◆ EXERCISE AIM
No picture should appear in the copy. Transcribe exactly, and only, the lines from the one with "For the D12K/E40K" through the last line of the data below.

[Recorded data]
|---|
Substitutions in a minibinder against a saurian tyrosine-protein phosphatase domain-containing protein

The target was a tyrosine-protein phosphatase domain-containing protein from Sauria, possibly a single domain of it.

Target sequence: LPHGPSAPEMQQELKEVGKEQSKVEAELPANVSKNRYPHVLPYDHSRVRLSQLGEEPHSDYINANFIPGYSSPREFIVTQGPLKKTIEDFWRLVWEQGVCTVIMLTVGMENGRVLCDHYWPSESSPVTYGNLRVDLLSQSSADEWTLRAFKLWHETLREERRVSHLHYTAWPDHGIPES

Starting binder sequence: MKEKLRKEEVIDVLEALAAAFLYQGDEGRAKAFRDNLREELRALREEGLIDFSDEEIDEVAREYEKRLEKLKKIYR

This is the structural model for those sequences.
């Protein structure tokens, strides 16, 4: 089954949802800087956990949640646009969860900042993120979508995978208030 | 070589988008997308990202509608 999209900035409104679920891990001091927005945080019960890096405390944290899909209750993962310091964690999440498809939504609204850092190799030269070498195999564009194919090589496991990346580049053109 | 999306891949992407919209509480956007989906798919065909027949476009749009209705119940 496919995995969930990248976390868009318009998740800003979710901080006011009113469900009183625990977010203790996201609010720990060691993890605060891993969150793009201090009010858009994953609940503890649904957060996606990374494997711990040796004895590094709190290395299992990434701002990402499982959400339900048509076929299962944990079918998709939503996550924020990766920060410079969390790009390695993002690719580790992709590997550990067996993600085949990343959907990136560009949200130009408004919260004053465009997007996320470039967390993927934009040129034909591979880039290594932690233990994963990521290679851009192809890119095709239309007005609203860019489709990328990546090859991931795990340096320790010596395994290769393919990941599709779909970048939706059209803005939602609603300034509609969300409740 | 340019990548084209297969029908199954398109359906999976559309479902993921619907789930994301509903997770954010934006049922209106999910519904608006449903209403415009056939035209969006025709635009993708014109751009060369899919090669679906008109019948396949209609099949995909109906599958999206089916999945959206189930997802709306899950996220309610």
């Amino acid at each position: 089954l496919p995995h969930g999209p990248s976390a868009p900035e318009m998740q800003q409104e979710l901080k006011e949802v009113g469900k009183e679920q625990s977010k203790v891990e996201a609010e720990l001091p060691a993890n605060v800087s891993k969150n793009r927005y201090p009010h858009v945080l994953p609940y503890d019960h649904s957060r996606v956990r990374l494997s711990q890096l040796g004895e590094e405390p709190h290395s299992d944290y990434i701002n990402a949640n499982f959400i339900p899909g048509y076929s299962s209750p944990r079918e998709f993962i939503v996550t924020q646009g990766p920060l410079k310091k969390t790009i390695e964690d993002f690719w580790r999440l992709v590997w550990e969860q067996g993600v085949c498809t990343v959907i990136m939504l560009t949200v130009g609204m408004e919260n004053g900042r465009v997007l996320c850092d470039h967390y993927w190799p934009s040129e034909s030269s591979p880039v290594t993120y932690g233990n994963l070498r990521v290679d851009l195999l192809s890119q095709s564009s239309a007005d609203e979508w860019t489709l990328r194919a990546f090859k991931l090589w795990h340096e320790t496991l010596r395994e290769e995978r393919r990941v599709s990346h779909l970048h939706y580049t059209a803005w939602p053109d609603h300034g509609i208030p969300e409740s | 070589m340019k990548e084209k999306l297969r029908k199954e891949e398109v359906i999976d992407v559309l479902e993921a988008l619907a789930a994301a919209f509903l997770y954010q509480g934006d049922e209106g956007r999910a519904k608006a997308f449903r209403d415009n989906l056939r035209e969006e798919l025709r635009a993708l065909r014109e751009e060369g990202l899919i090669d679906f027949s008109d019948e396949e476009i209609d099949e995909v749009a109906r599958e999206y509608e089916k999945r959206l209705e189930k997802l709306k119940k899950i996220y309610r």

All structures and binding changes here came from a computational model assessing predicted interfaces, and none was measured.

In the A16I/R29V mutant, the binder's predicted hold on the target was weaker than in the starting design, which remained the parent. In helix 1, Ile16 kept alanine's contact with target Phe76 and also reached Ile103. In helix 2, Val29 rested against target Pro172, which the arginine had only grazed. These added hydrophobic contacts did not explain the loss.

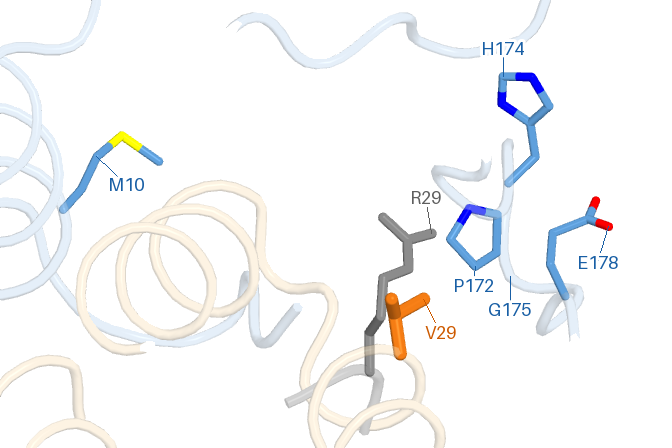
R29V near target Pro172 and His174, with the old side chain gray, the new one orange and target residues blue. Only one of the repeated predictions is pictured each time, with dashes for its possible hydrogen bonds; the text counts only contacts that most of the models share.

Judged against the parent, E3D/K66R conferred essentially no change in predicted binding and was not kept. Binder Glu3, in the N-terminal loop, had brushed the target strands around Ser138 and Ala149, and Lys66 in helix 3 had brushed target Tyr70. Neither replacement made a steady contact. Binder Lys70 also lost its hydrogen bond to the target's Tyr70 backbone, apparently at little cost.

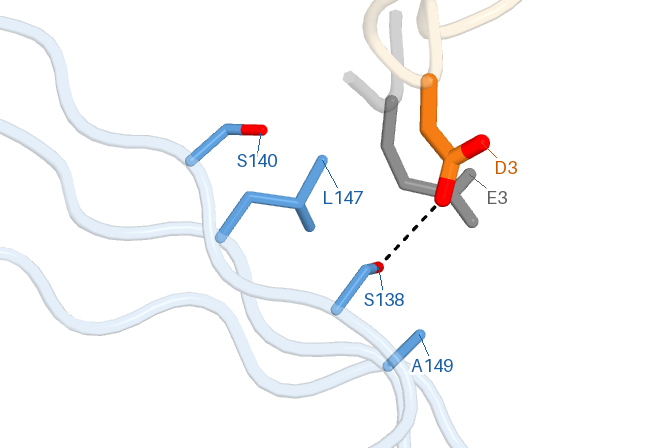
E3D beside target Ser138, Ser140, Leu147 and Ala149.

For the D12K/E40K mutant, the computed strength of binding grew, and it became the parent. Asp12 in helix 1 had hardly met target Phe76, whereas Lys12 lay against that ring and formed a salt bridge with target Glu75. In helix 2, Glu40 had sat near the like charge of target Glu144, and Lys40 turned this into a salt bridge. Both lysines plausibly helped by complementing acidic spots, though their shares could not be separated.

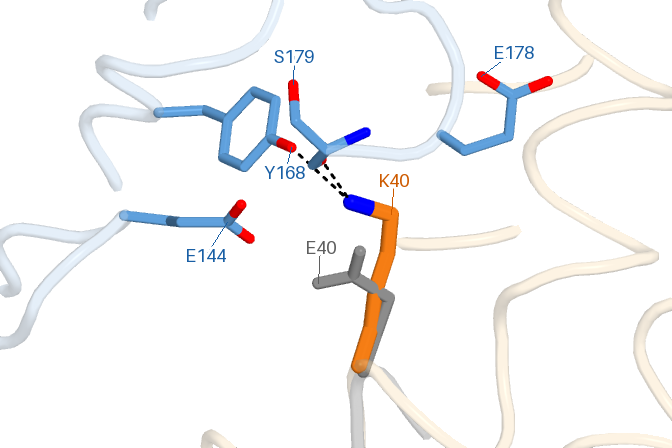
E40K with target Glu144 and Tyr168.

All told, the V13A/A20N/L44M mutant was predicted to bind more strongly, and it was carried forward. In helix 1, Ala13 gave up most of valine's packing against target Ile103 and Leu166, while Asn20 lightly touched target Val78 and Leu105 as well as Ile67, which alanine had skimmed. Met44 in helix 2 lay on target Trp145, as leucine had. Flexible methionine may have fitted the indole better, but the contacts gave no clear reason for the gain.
|---|
◆ EXERCISE SOLUTION
For the D12K/E40K mutant, the computed strength of binding grew, and it became the parent. Asp12 in helix 1 had hardly met target Phe76, whereas Lys12 lay against that ring and formed a salt bridge with target Glu75. In helix 2, Glu40 had sat near the like charge of target Glu144, and Lys40 turned this into a salt bridge. Both lysines plausibly helped by complementing acidic spots, though their shares could not be separated.

E40K with target Glu144 and Tyr168.

All told, the V13A/A20N/L44M mutant was predicted to bind more strongly, and it was carried forward. In helix 1, Ala13 gave up most of valine's packing against target Ile103 and Leu166, while Asn20 lightly touched target Val78 and Leu105 as well as Ile67, which alanine had skimmed. Met44 in helix 2 lay on target Trp145, as leucine had. Flexible methionine may have fitted the indole better, but the contacts gave no clear reason for the gain.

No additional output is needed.